Did you pair potato chips with the U.S.? While you might have quickly assumed that the chip was an offshoot of the French fry (it is), the chips we enjoy today were actually invented in New York by an American Indian, George Crum. A restaurant chef, Crum was trying to placate a finicky customer who disliked his French fries. After repeated attempts to please his guest Crum gave up and in spite cooked the fries to a crisp only to find that the guest liked them. The rest, as they say, is history.
PRETZELS – ITALY
Pretzels may be the only food that saved a city from losing a war. Created by an Italian monk who formed the shape of the pretzel to reflect the shape of children’s hands folded in prayer, the delicacy quickly spread all over Europe and beyond. Its fame was secured when the pretzel helped defeat the Turkish warrior Babar as his hordes conquered India and parts of Europe. When they reached Vienna, the Mongols were thwarted when they tried to get over the walls of the city. So, they devised a plan to tunnel under the walls during the night. What they didn’t know was that Viennese pretzel makers, who typically worked from midnight to dawn, heard the Mongol’s digging and sounded the alarm. The Mongols were driven off and the pretzel makers were honored and given their own coat of arms with – you guessed it, a pretzel emblem.
HOT DOG – BABYLONIA
Yes, the hot dog isn’t a native species, as unpatriotic as that may seem. It was the Babylonians almost 3500 years ago who stuffed animal intestines with spiced meat. The Greeks and Romans adopted the culinary delight and brought it to Europe where butchers shaped it and gave it names that reflected the locations – such as Vienna sausage and frankfurter, or “dachshund sausage” in the latter case because its shape resembled the canine critter. It was also the latter that ‘translated’ to hot dog when it came to the U.S. in the 1890s.
HAMBURGER – ASIA
What later evolved into hamburger was actually a popular item among the Tartars in Asia during the Middle Ages. The shredded meat they cooked (hence Tartar Steak) was brought to Germany where it was made with low-grade beef, which became suitable, and affordable, for the poor. It was in Hamburg, Germany where it became most popular and was given the name we know it by today.
KETCHUP – ROME
The earliest ancestors of ketchup weren’t exactly the condiment we know and love today. Around 300 B.C., the Romans combined vinegar, oil, pepper and anchovy paste as a flavoring for fish or poultry. By the 1600s the Chinese took a step closer to the modern day ketchup with a spicy sauce they called ke-tsiap, later shortened to kechap. However, it was another hundred years before New Englanders used tomatoes to make the sauce.
PANCAKE – EGYPT
If you’ve been thinking of pancakes as the mix that comes in boxes with old southerly smiling faces on them, guess again. The Egyptians get the credit for pancakes when around 2600 they invented the oven and baked into flat sheets a “pancake” made of a gruel. Aunt Jemima certainly had a better idea.
PASTA – CHINA
Mama Mia! Surely, you’re saying, pasta is of Italian heritage. Nope! It was the Chinese some 3,000 years ago who created pasta and made it from rice and bean flower. We can credit Italian Marco Polo’s father and uncle for bringing the Chinese recipe to Italy and popularizing it internationally.

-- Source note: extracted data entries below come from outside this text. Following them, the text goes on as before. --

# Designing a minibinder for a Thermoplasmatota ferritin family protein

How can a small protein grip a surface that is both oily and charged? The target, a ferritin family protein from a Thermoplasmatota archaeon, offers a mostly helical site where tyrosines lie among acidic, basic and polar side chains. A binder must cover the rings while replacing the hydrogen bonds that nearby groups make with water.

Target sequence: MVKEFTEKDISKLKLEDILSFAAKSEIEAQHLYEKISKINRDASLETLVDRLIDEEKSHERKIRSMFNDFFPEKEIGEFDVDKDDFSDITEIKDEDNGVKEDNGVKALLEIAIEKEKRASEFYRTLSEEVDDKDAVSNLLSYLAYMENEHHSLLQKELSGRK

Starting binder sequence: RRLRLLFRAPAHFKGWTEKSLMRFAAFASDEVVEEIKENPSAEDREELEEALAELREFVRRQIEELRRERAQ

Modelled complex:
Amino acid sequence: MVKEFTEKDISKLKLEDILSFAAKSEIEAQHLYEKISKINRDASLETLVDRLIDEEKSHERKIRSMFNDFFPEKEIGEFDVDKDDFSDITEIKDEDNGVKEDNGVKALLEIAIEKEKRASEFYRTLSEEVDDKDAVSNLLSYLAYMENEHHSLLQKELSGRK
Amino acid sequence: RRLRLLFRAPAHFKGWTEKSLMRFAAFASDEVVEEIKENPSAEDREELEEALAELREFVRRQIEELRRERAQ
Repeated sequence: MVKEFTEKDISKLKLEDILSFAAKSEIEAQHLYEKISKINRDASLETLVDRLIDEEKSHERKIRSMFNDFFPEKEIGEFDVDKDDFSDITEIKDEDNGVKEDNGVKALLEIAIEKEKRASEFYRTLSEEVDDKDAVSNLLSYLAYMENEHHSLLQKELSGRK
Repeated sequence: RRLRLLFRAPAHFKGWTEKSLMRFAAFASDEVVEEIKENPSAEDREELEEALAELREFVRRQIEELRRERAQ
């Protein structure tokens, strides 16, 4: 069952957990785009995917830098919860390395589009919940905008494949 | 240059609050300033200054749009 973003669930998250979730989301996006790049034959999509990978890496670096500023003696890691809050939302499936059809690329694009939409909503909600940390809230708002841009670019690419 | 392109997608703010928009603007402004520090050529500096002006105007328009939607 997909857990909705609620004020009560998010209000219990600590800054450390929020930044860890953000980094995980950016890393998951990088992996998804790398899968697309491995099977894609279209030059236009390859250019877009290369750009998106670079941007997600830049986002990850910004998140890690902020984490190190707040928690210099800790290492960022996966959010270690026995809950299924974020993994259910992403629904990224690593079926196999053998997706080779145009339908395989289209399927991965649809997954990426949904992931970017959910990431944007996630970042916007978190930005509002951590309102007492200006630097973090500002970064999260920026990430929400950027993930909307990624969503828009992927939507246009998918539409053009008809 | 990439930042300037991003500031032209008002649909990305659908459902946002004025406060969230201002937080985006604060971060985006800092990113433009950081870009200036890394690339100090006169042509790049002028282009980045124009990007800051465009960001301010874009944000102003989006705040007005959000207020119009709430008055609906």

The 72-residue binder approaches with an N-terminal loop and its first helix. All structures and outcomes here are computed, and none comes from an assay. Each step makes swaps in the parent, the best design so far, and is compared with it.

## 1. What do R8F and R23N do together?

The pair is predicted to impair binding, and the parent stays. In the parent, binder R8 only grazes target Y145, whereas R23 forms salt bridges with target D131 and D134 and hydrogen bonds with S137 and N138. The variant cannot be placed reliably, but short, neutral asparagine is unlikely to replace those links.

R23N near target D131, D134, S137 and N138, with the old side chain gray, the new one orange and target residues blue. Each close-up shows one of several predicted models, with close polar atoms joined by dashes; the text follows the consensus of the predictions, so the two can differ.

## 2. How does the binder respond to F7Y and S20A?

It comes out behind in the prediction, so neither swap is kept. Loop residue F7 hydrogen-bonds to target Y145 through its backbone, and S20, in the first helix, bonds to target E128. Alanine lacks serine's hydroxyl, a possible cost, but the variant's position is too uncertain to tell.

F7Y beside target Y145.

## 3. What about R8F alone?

DOUGHNUT (OR DONUT) – HOLLAND
The first doughnut didn’t have a center hole, something that was added (or subtracted) later by American-Dutch bakers. But, it was in Holland where something called an “oil cake” was created in the 16th century with dough that was sweetened and sugared.
ICE CREAM – CHINA
Long before there were freezers or Baskin-Robbins, the Chinese created a dish from a paste made of overcooked rice, spices and milk. The whole concoction was then packed in snow. Later they started making fruit ices – a much better idea than eating snow-packed food in winter, right? The delicacy found its way to Italy, again thanks to Marco Polo and others, and spread to the rest of Europe and the world.
PIE – GREECE
Homemade pie, anyone? What more American image is there than mom and apple pie? Maybe a Greek pie? The Greeks perfected the “artocreas,” a meat or fish pie with a baked crust on the bottom. The Romans added the idea of a top and bottom crust filled with honey, spices and cheese. The pie as we know it now, comes from Elizabethan times when English bakers used fruit at the request of the queen.
Did you get all 10 correct? Why not treat yourself. Ice cream, anyone?